Compared to those washed with pure water or warm pure water,
Those washed with carbon dioxide gas-absorbed water had a small amount of chloride ion leak, and the concentration decreased quickly.

[0036]

According to the present invention, a cation exchange resin containing a trace amount of an anion exchange resin is regenerated by passing an acid solution, and after extruding the acid solution, it is washed by passing a carbon dioxide gas-absorbed water. Therefore, even when an anion exchange resin degraded by long-term use is used, the chloride ions exchanged and adsorbed on the anion exchange resin can be eluted, whereby the leakage of anions in the washing with water after regeneration can be achieved. The amount can be reduced, so that the water washing can be completed in a short time, and the anion exchange resin can be used for a long period of time.

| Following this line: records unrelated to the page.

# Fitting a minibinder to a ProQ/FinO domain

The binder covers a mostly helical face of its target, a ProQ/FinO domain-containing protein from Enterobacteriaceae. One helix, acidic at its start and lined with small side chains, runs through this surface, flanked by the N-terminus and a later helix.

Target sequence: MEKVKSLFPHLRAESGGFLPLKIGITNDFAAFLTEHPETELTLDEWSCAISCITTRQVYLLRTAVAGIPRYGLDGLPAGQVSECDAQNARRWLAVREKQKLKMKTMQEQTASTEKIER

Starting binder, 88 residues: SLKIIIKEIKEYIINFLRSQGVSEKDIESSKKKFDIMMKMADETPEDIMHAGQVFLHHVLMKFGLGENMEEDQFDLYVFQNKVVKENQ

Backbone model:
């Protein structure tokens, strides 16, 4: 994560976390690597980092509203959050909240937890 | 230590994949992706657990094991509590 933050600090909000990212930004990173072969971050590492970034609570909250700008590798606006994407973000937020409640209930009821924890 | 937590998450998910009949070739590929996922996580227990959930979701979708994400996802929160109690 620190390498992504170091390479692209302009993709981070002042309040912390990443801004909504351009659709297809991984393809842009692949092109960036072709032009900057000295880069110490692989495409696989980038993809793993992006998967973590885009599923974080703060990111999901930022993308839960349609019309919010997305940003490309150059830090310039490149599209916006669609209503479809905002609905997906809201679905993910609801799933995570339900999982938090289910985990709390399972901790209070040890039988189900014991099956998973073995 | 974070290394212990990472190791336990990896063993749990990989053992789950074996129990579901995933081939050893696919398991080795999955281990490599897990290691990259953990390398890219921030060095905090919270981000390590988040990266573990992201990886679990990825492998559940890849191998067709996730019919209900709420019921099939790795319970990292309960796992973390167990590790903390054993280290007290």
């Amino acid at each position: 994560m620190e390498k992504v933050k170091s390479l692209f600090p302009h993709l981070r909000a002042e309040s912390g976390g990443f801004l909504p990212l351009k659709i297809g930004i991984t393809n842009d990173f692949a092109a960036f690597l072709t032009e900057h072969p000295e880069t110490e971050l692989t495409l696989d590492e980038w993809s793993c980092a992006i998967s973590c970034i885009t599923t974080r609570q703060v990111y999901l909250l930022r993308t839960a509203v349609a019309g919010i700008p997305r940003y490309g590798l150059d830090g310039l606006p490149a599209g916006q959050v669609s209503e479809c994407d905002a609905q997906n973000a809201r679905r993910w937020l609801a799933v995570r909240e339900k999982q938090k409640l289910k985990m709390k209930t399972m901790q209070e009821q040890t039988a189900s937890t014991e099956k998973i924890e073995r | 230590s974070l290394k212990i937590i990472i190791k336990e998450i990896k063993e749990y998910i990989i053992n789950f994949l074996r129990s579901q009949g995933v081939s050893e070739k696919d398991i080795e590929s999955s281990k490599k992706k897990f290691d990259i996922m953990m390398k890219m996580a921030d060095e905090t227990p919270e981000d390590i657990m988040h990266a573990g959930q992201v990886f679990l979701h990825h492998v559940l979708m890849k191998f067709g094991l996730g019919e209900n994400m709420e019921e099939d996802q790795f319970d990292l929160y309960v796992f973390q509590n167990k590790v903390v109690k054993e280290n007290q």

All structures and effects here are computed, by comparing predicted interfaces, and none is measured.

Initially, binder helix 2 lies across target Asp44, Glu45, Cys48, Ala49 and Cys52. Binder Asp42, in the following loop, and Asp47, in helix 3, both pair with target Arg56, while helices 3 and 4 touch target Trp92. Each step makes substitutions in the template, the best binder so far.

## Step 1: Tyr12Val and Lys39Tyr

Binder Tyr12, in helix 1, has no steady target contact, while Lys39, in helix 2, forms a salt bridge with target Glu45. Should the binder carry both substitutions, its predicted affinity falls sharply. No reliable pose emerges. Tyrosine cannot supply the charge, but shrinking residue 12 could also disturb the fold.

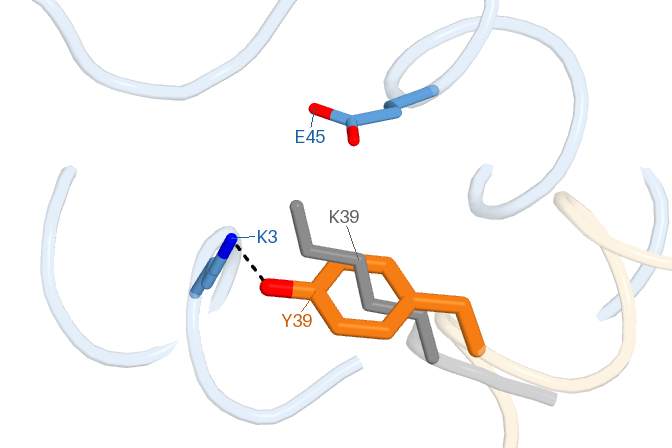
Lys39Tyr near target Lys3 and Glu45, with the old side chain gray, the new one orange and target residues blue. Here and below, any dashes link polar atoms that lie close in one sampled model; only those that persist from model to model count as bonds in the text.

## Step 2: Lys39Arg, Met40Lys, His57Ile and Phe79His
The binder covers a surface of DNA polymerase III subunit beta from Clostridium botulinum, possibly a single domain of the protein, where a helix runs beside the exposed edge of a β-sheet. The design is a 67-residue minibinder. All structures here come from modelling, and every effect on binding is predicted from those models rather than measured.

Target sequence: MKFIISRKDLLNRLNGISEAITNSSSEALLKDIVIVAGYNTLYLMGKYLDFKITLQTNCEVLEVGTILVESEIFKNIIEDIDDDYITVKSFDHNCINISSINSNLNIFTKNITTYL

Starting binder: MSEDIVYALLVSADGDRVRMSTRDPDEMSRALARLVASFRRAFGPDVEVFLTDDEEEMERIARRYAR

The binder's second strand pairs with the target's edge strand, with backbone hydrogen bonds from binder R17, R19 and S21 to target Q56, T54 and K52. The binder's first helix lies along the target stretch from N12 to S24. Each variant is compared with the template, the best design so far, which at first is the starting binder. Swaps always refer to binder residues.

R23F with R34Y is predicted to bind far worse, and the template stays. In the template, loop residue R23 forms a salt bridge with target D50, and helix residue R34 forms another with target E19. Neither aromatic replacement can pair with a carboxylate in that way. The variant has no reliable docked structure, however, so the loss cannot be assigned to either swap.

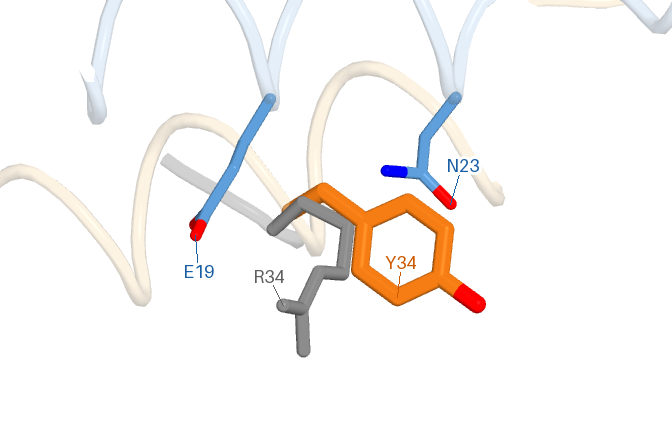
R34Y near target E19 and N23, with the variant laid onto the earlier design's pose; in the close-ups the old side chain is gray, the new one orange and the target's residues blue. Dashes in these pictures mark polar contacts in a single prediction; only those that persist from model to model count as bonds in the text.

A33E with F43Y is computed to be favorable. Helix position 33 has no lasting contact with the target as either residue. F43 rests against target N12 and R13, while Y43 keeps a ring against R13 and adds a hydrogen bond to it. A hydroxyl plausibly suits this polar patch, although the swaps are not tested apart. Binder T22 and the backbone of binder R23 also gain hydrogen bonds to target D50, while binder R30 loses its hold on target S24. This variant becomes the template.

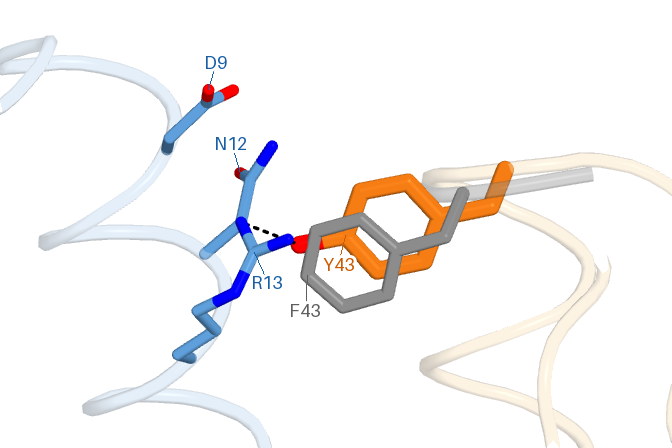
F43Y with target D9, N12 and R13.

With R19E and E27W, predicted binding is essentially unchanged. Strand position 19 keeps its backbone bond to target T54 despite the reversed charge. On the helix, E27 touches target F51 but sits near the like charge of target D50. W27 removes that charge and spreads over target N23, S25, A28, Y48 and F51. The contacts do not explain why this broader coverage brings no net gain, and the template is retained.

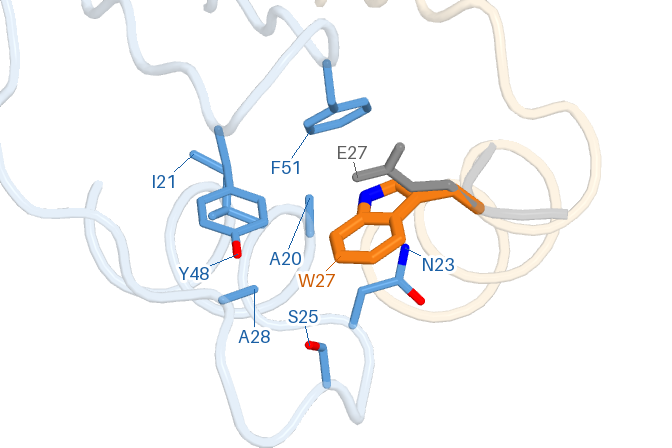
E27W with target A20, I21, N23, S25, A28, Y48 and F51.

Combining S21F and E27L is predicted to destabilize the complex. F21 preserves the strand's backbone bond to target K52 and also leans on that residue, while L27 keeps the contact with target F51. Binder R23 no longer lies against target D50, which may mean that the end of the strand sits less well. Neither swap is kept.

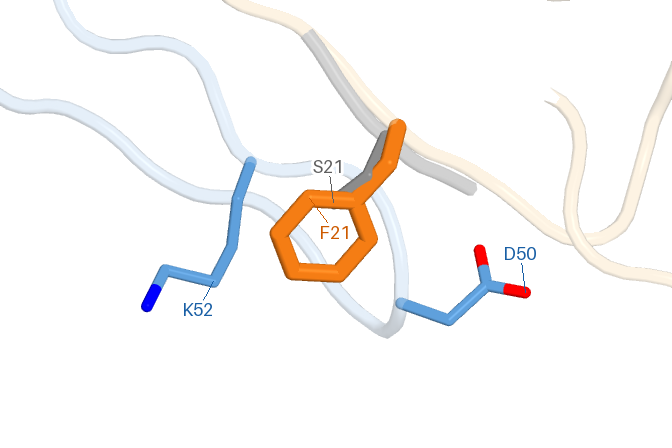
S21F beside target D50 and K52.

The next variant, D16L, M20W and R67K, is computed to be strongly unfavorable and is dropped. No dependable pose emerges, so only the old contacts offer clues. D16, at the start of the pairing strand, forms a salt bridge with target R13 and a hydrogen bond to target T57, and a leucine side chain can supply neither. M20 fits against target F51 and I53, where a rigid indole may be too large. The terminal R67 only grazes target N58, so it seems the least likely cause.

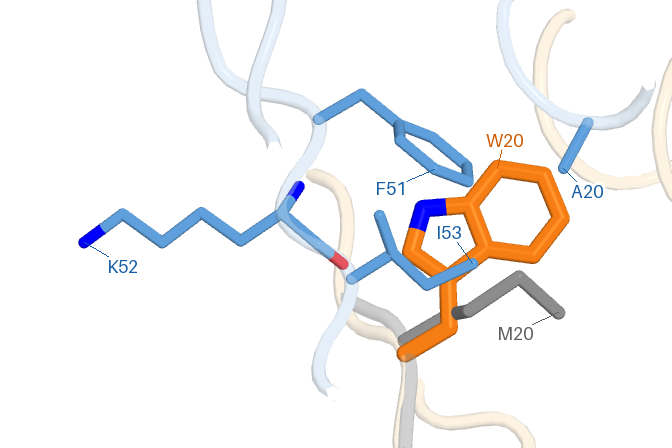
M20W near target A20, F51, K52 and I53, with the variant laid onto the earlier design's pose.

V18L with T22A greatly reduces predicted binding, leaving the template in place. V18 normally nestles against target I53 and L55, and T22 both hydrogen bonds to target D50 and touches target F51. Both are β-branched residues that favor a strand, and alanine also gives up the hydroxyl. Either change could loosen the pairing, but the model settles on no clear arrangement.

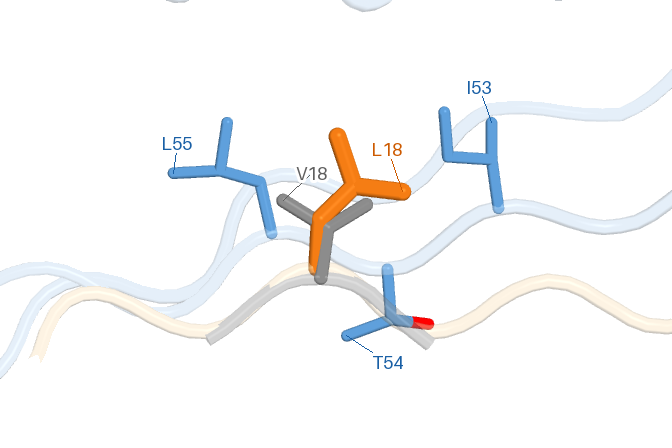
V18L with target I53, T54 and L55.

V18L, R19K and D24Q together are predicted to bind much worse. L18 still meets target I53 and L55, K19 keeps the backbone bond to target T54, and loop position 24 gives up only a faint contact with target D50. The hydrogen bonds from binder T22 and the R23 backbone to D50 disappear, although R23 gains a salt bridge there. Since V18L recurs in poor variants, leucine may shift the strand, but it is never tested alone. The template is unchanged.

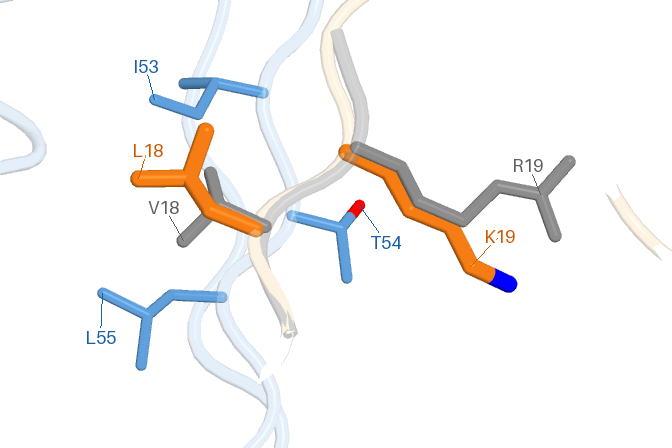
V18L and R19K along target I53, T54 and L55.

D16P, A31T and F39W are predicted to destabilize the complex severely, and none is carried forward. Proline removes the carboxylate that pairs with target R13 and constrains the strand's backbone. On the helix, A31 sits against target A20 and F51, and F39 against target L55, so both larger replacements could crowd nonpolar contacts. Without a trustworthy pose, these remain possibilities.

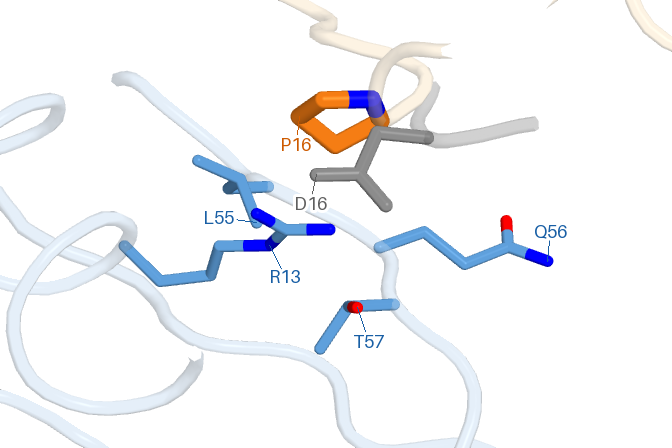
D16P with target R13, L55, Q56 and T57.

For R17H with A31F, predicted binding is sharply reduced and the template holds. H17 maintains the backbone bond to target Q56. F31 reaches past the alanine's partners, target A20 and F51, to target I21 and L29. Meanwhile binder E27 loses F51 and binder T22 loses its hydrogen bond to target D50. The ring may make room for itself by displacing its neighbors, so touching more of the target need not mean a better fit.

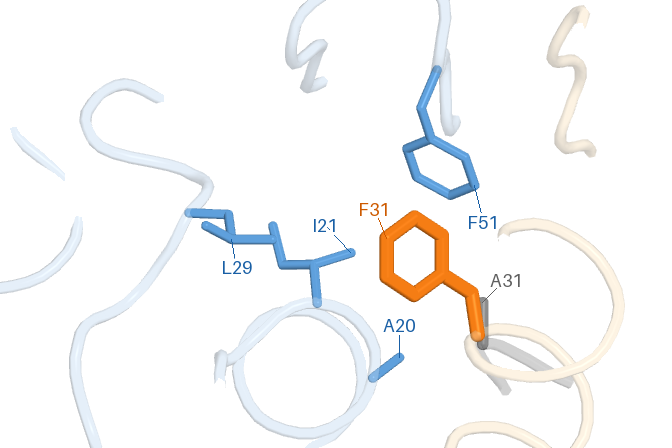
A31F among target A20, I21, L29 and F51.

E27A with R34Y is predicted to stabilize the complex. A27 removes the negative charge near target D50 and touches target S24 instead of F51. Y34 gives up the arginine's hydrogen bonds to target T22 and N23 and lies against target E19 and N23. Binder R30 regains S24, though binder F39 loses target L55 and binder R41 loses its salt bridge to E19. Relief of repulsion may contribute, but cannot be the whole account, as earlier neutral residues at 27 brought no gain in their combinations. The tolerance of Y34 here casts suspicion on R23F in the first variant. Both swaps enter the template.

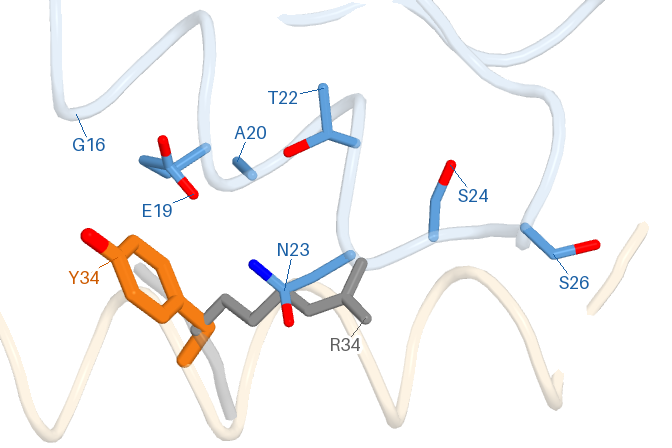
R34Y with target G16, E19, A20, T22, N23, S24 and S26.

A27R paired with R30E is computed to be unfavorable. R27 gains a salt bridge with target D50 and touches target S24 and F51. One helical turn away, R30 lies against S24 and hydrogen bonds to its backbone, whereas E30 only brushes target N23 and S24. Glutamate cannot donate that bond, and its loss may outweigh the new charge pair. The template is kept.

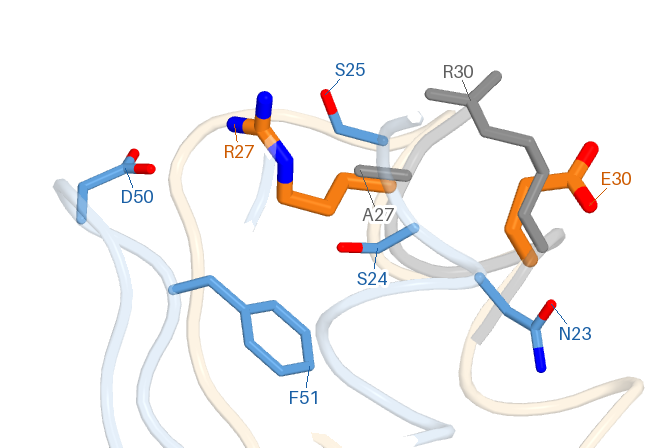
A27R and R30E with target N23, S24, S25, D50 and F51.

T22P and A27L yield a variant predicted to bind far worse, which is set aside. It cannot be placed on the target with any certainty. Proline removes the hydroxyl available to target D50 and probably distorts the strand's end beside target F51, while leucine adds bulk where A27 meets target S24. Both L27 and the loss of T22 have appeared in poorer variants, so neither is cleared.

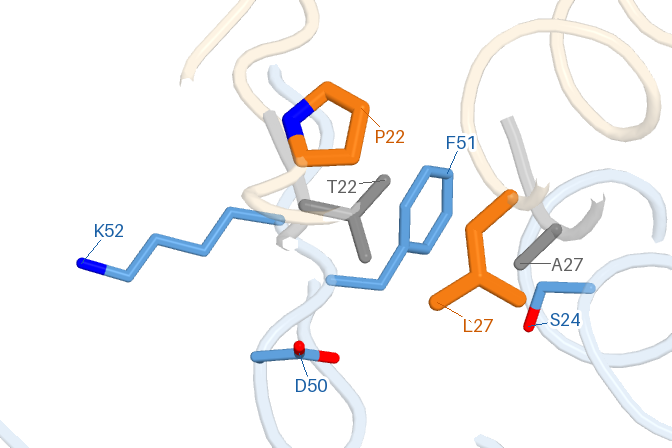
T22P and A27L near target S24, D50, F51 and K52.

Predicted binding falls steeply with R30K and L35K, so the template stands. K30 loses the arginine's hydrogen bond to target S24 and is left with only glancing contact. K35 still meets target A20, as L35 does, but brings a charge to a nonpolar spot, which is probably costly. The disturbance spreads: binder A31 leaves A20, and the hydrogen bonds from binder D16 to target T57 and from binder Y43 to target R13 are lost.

[Brief description of the drawings]

FIG. 1 is a system diagram showing a method for regenerating a cation exchange resin of an example.

FIG. 2 is a system diagram showing a method for regenerating a cation exchange resin according to another example.

FIG. 3 is a graph showing a change in chlorine ion concentration at the time of flowing water washing of a condensate desalination apparatus.

[Explanation of symbols]

 Reference Signs List A Mixed-bed desalination tower B Cation regeneration tower C Anion regeneration tower D Resin tank 1 Cation exchange resin 2 Anion exchange resin 3 Chemical injection pipe 4 Drainage pipe 5 Washing water pipe 6, 16 Water supply pipe 7, 8 Mixing tank 9 Carbon dioxide gas cylinder 11 Regulator 12 Conductivity Meter 13 Flow Meter 14 Dry Ice 15 Dry Ice Melting Tank

──────────────────────────────────────────────────続 き Continuing on the front page (72) Inventor Nobuhiro Oda 3-4-7 Nishi-Shinjuku, Shinjuku-ku, Tokyo Inside Kurita Kogyo Co., Ltd. (72) Inventor Takeshi Tsurumi 3-4-2 Nishishinjuku, Shinjuku-ku, Tokyo No. Kurita Kogyo Co., Ltd. (56) References JP-A-61-97039 (JP, A) JP-A-51-73749 (JP, A) JP-A-56-62546 (JP, A) (58) Field (Int.Cl. ⁷ , DB name) B01J 49/00-49/02 C02F 1/42

Claims (1)

(57) [Claims] 1. A method for regenerating a cation exchange resin in a mixed-bed desalination apparatus comprising a strongly acidic cation exchange resin and a strongly basic anion exchange resin, wherein the cation exchange resin contains a small amount of anion exchange resin by utilizing a specific gravity difference. Separating the resin, regenerating by passing an acid solution through the cation exchange resin, extruding the acid solution, and washing by passing a carbon dioxide-absorbed water through the mixed bed type desalination apparatus. A method for regenerating a cation exchange resin.